I learned my lesson. Today I view even small puddles as major pitfalls to be avoided.
But of course, that is the lesson.
In life, no matter how carefully you drive you can’t avoid the pitfalls.
You can’t stop all the accidents or the illnesses. You can’t keep death from your door. The waters rise and the floods come.
But what you can do is celebrate life. Mark the milestones.
So I’m grateful that my “baby” sister is 50 and healthy, beautiful, and skinny as ever (well, Tracey and I have never loved that part of her, but whatever) with a thriving (and hilarious) family of her own.

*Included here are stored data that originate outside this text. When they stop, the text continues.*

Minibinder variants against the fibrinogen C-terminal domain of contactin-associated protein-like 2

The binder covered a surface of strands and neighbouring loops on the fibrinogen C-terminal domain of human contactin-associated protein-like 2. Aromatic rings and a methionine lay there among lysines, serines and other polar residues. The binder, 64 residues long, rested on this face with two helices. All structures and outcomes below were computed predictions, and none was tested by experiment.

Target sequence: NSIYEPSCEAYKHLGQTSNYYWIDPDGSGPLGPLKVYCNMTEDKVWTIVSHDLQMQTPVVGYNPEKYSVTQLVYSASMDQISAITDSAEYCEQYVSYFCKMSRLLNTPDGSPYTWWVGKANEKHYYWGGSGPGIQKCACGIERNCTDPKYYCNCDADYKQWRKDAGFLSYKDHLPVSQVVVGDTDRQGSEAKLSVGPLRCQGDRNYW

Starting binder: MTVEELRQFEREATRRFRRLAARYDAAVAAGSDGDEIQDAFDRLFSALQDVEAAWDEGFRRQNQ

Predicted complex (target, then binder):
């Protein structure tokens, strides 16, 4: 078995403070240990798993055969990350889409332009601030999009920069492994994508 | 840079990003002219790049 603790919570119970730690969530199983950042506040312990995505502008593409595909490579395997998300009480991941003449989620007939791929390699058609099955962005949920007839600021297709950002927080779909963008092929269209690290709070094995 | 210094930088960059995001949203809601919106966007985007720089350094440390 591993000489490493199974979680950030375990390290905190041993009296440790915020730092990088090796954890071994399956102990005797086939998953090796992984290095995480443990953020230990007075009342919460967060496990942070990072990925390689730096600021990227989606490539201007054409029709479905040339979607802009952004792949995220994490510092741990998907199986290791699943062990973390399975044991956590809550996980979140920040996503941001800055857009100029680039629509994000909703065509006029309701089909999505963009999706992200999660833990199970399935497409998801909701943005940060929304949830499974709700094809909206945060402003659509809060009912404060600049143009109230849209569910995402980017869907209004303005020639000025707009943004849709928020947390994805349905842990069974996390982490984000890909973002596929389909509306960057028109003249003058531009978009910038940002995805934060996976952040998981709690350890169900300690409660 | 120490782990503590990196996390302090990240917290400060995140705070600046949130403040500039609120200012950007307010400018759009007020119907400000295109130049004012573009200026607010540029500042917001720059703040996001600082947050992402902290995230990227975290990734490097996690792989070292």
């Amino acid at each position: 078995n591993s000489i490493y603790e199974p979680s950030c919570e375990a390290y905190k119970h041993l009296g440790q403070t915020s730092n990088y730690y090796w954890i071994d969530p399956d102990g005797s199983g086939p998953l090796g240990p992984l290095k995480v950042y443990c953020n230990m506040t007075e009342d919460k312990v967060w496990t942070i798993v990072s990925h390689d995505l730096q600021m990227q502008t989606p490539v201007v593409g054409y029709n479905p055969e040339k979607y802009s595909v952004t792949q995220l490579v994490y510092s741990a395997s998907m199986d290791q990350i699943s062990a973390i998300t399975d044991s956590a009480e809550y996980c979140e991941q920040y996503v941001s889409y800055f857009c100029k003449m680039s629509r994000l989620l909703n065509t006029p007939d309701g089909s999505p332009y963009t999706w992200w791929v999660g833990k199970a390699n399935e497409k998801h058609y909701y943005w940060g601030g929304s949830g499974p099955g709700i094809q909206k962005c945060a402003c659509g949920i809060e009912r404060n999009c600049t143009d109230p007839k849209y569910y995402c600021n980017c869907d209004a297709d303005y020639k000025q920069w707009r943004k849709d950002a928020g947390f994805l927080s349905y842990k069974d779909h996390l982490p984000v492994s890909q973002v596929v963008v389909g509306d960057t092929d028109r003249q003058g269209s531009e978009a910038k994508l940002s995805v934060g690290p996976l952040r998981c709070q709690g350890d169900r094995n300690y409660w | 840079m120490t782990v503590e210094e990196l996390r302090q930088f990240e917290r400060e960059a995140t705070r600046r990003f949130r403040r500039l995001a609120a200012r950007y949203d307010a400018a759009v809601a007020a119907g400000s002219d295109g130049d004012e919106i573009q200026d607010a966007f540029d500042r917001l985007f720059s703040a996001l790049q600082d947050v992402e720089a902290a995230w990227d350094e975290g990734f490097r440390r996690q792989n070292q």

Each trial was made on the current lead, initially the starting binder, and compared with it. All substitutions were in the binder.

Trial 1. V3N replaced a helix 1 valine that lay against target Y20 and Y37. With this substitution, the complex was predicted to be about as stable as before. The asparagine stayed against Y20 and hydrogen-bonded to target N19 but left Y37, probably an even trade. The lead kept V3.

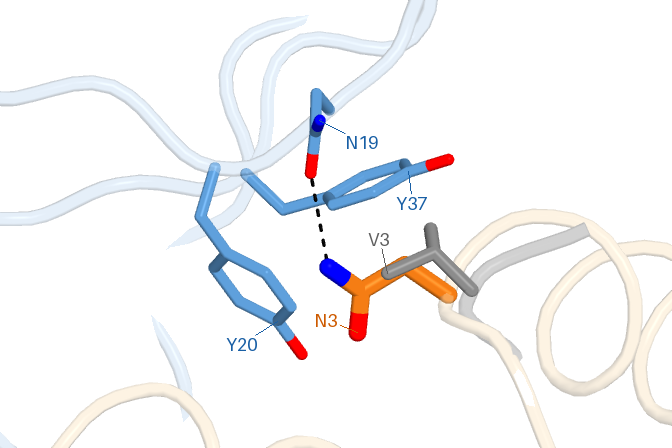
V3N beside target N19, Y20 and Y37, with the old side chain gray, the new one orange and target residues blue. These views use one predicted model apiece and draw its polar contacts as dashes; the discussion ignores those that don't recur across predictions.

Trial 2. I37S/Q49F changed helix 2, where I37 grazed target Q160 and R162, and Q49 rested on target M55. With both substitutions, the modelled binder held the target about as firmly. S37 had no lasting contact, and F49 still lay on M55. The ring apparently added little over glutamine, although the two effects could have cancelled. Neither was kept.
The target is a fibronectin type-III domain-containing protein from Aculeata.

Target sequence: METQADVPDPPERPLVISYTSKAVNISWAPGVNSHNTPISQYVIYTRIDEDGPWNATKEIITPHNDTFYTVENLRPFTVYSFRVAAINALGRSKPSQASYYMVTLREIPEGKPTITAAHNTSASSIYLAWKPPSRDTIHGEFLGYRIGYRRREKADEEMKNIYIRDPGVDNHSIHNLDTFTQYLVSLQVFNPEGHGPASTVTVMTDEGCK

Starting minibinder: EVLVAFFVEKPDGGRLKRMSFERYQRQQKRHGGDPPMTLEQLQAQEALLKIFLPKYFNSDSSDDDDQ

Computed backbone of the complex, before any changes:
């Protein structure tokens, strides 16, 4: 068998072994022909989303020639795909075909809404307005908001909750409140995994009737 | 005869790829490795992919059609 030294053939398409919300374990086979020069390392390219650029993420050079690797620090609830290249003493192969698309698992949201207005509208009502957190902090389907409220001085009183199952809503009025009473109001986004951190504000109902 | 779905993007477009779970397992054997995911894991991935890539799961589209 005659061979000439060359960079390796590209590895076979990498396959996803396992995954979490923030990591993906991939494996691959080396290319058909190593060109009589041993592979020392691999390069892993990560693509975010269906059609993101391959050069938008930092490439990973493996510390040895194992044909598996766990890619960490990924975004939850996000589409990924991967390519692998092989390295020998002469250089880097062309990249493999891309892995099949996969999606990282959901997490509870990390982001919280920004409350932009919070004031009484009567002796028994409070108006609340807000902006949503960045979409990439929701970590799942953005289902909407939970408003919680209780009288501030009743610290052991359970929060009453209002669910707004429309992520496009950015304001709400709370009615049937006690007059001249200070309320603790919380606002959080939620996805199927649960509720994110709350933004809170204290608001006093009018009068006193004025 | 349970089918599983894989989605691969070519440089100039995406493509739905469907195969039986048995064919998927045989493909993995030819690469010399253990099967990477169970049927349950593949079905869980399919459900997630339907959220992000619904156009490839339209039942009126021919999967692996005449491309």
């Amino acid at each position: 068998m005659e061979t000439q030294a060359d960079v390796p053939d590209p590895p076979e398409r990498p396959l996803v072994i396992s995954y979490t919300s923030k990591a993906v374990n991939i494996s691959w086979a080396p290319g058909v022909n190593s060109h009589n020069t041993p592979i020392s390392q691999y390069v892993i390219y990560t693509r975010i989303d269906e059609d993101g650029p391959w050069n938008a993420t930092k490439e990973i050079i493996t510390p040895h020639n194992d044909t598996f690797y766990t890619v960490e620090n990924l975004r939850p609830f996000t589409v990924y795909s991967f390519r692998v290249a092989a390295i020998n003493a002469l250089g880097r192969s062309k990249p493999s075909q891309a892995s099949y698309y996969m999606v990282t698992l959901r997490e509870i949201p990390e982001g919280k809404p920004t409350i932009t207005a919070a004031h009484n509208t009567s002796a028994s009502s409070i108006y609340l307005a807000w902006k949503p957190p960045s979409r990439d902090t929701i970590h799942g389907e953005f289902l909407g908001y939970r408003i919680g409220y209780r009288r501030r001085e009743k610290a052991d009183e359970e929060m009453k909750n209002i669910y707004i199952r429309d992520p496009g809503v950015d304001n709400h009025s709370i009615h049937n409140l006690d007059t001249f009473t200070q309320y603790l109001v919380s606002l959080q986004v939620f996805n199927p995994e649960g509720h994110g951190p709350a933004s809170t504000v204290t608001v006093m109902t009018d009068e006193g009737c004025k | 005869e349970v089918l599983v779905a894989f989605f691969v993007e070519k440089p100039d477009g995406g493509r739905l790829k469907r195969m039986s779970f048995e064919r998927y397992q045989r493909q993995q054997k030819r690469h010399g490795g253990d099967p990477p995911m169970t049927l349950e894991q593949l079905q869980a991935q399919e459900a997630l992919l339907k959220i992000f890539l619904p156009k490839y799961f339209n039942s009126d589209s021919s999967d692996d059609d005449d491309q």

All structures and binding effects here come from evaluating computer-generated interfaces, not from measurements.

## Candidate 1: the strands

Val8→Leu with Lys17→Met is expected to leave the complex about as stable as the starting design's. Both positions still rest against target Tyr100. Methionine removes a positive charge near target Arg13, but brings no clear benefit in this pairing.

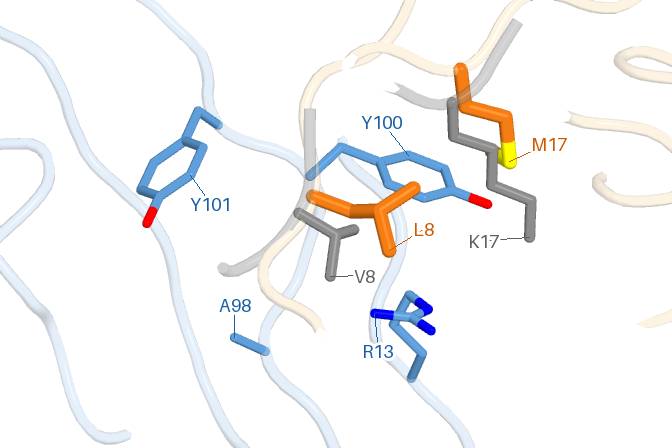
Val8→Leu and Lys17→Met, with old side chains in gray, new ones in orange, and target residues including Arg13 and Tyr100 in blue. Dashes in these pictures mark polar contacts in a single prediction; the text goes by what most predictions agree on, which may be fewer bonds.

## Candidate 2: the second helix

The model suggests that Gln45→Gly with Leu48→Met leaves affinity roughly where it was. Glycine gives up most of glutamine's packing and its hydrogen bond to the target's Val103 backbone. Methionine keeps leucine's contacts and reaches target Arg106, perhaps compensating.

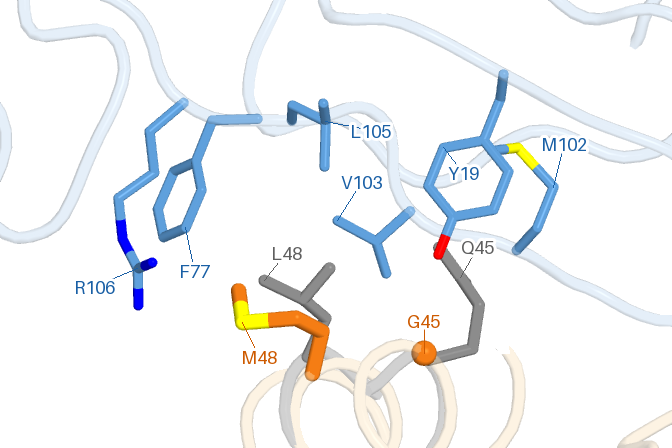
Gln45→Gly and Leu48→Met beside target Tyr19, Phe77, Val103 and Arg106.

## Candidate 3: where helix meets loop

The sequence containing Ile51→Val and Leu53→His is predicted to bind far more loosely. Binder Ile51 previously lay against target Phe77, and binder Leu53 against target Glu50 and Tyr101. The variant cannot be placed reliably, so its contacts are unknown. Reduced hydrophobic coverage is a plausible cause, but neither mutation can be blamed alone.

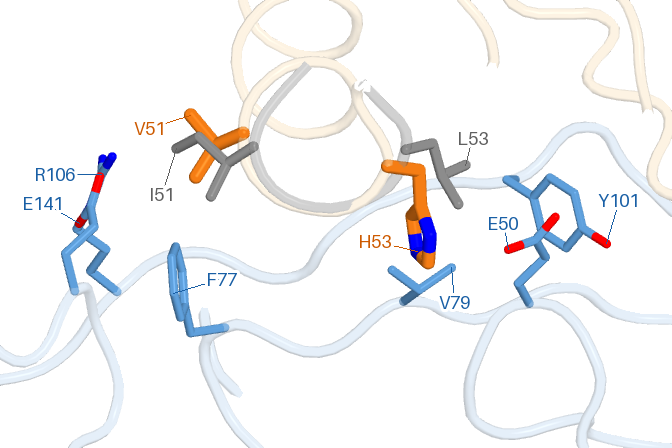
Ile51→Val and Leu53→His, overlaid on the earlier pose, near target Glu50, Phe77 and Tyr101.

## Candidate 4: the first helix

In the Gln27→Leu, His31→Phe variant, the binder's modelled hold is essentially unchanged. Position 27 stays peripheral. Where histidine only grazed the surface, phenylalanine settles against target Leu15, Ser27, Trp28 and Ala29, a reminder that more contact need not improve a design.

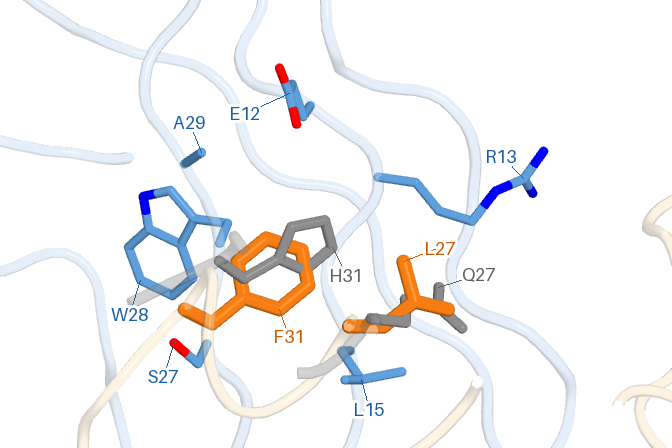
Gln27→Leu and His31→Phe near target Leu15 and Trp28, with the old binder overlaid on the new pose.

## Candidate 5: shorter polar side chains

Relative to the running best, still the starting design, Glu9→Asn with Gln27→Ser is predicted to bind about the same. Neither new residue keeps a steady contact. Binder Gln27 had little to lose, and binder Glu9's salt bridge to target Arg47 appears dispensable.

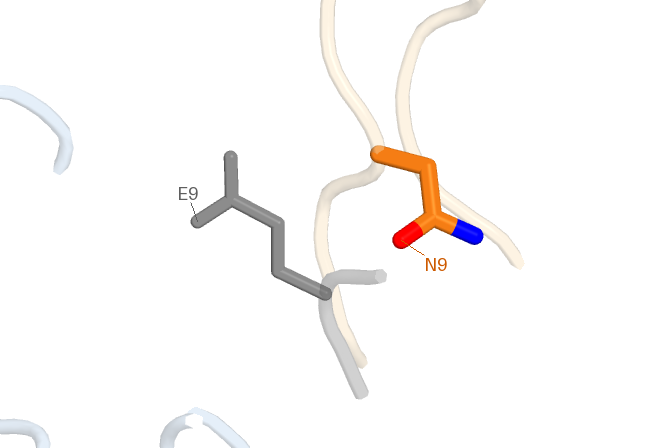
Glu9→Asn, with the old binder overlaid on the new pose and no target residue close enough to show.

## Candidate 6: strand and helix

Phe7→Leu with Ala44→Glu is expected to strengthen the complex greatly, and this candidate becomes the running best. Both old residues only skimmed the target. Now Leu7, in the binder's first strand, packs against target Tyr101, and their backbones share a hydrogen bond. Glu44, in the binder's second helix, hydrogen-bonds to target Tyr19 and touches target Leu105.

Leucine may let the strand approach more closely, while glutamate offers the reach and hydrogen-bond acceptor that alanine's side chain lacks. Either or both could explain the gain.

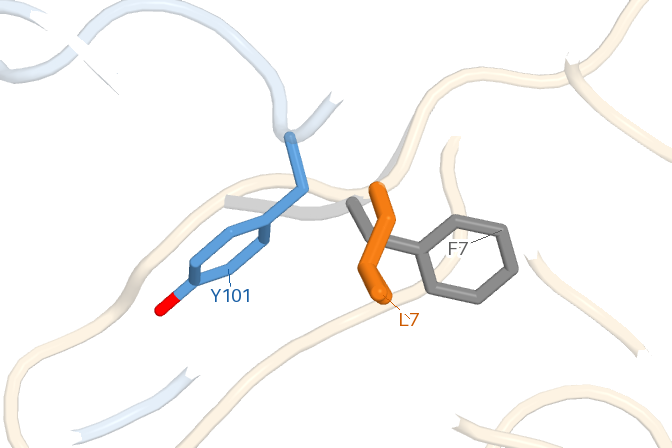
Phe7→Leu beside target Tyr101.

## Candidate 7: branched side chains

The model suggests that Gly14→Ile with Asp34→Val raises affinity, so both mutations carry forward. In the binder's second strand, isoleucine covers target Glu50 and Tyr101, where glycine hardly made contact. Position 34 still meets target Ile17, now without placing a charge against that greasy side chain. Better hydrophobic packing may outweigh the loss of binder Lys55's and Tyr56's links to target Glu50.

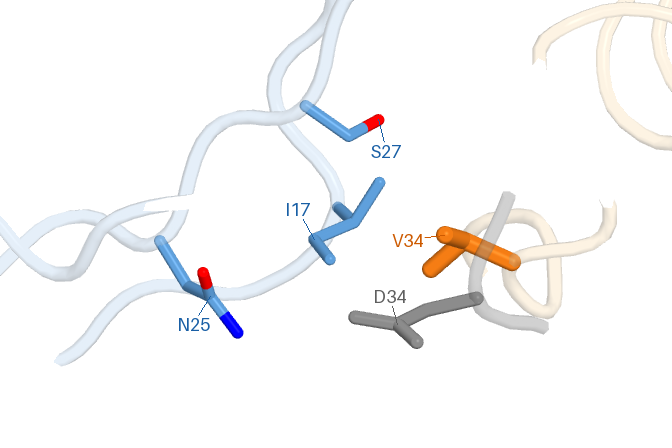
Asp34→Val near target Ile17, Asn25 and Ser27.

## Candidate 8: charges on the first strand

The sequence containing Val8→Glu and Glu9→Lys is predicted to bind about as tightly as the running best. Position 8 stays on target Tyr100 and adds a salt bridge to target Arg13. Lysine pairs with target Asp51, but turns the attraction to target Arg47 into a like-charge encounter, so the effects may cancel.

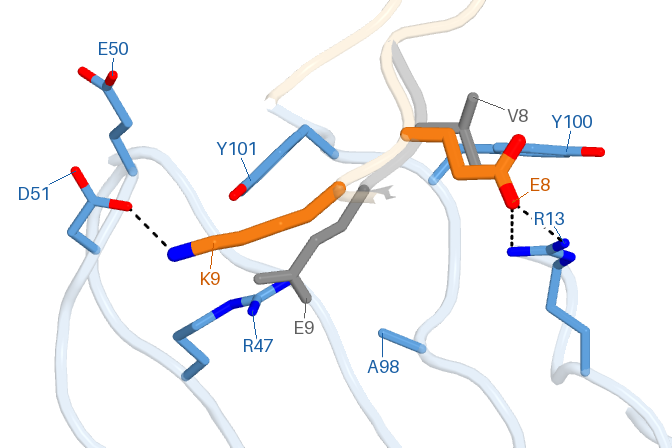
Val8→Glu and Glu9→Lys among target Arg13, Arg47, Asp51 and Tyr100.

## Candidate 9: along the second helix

I’m grateful that Tracey is likewise, and she’s accomplishing great goals and chasing bigger dreams alongside people she loves and who love her back.
I’m grateful that we still have our amazing parents, that God has given them some six decades together, and that they still manage to make their three girls – and now their five grandchildren – feel loved and protected.
And I’m grateful that after all these years, the laughs between us are still so dependable.